Financial experts commented on how inflation affected the consumer loan market
Inflation has increased a lot in the last couple of years, reaching around 5% in Q1 2022 in the entire European Union. Various countries have even indicated higher rates, going up to 7%, including countries like Spain and Sweden. This has been determined by the high boost in costs of electricity and gas. The thing is that since the beginning of 2022, the rates for energy were not down from the previous year. And that is why the demand for consumer loans has been higher than in previous years. Given the fact that the prices are still going up instead of the opposite, it is obvious that the demand for the loans will still be high till the end of the year.
Inflation affects the consumer credit market
Skyrocketing costs have triggered protests in some countries as helpless groups of people were highly affected from inflation and called on governments to take steps to defend them. In this topic, it is important to comprehend who is most affected. Many establishments have started to make loan overviews to see how the issue can be solved as people started to apply for consumer loans even more than the year before. Many lending companies such as Thorn, have changed their interest rates on special consumer loans for people to have more convenience and security in the process of the application. Experts have noticed that with the implementation of such changes, the interest for consumer loans has increased by 20%, and the confirmed applications almost doubled.
According to a survey done by analysts at various organizations, Europeans apply for consumer loans to manage their monthly expenses. This fact was very common in 2020 when the Pandemic started. However, the interest got lower and lower as the Covid-19 started to slowly wind down. People assumed that everything was over and they would get back to their normal lives. However, the boosts in the client demand and expenses of client goods have directed to inflation in the entire European Union. This has caused more demand for consumer credit so that people could have more freedom in their day-to-day expenses. And many analysts predict that these numbers will steadily increase in the forthcoming few years as the situation around the world does not promise better circumstances.

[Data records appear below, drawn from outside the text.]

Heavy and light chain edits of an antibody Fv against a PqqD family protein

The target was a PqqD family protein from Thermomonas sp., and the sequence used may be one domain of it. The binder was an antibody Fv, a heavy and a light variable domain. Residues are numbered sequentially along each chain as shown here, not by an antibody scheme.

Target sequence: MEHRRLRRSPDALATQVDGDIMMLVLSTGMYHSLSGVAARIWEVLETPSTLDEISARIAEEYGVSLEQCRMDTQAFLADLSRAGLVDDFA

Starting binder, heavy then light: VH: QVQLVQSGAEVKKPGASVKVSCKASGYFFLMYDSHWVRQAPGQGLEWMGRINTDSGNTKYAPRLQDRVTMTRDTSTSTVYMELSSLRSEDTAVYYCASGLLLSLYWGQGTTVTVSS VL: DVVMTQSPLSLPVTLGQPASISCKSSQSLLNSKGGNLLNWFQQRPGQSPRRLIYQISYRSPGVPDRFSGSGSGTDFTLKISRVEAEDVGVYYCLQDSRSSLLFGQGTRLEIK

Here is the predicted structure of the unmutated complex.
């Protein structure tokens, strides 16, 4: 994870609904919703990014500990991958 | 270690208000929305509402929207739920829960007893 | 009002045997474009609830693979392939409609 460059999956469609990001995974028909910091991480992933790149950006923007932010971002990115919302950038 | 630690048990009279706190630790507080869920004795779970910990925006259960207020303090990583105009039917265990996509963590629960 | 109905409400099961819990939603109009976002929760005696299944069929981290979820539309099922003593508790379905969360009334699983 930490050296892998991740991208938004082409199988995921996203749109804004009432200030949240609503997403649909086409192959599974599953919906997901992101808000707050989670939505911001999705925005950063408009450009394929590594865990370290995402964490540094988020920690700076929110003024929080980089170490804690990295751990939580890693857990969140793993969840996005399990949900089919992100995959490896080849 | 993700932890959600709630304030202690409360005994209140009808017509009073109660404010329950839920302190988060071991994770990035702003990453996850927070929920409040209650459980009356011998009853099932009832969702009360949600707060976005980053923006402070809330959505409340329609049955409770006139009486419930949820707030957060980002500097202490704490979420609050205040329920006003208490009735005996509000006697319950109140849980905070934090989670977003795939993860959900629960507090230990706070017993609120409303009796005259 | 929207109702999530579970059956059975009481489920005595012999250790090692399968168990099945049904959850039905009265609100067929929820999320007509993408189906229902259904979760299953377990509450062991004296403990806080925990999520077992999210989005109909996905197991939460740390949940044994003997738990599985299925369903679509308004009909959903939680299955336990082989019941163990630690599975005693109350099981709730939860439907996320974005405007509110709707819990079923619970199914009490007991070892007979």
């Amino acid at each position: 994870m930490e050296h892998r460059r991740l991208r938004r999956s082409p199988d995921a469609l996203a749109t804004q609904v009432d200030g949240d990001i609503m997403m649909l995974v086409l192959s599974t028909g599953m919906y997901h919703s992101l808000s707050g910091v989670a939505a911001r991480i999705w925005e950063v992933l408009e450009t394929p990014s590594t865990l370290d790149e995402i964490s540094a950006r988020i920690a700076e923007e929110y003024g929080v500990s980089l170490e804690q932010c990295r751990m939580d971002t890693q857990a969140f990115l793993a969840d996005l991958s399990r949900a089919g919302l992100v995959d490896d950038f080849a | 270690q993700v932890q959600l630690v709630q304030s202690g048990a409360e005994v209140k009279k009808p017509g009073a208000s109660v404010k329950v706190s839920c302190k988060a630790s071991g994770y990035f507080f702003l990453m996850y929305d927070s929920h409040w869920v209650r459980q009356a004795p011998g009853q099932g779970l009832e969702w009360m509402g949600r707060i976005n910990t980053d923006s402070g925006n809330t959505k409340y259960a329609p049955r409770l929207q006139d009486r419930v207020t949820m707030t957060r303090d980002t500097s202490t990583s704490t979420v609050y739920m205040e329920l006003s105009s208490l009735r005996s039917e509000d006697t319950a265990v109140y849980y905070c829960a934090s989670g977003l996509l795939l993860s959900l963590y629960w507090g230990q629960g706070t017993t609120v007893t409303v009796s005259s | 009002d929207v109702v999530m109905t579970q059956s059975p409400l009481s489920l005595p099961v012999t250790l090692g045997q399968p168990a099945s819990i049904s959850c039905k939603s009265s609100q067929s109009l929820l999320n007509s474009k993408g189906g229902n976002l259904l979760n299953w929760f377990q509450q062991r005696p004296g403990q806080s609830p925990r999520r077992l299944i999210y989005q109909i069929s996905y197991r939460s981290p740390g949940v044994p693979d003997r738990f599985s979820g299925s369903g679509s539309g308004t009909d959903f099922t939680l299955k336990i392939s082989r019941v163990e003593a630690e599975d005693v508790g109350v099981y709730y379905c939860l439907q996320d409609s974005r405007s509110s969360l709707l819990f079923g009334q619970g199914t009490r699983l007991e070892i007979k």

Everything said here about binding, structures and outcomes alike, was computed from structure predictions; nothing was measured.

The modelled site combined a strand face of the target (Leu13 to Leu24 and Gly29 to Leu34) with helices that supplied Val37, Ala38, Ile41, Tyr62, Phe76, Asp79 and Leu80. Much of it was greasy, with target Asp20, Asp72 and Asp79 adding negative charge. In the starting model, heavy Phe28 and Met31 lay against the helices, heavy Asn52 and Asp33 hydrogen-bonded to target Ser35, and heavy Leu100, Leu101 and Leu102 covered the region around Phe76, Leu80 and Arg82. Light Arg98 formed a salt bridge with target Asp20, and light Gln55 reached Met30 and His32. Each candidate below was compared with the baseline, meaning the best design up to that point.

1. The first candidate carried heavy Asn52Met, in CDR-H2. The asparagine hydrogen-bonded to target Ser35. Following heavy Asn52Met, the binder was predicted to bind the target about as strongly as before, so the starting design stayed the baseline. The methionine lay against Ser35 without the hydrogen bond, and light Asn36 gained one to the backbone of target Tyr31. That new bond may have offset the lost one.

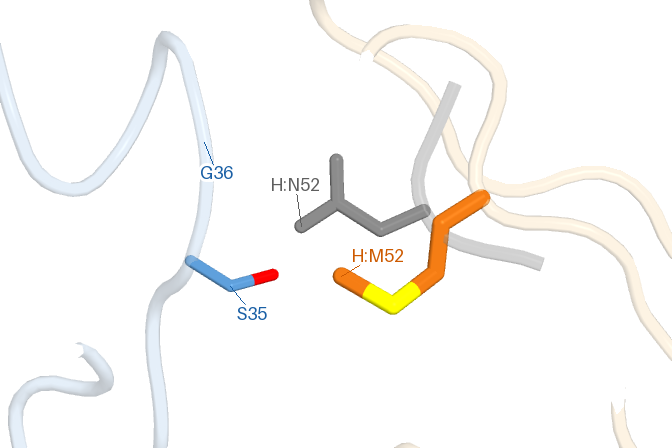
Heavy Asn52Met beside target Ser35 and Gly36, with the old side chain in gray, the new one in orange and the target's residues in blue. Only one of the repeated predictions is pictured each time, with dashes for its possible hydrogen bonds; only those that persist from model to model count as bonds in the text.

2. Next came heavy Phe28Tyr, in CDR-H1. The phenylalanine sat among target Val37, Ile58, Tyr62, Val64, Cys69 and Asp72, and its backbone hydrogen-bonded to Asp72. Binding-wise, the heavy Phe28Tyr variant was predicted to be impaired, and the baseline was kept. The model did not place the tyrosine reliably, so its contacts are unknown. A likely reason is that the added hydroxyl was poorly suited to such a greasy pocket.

Even though many specialists say that this period is not for a very long time, inflation still touches the budget of the poorer part of the population since they don’t have enough savings to handle the consumption. Or, there are times when people save their money in cash or banks with very low rates, which is not a secure way for inflation. According to recent studies by analysts, around 68% of people who applied for consumer loans do not have enough savings to keep up with the increased rates. That is why they apply for loans to have money for their expenses. Apart from the increase in energy prices, many other factors affect inflation and the high demand for consumer loans. International flight tickets have increased by over 9%, and the prices of consumer goods have raised by 3% since 2021. Which conducted to the growth of the costs in the basket of consumer goods by around 5%. And this is how experts explain the fact that low-income homes have a higher influence from inflation than high-income ones. Recent studies have shown that low-income families apply for loans almost three times more than the ones with higher earnings. And almost 86% of people get confirmation from banks and lending companies.
The bottom line
This topic can be something to discuss for a very long time since experts notice huge inflation rates followed by demands for consumer loans. With this kind of increase in the consumer market, people start to apply for consumer loans to manage their expenses. This loop will be repeated with every change in inflation, and many lending companies and banks will start to modify their interest rates to meet their customers’ expectations and get more applications. Experts predict further raises in the consumer market prices, which will surely have a huge impact on consumer credit. As we are almost finished with 2022, the final year statistics will be available at the end of the year.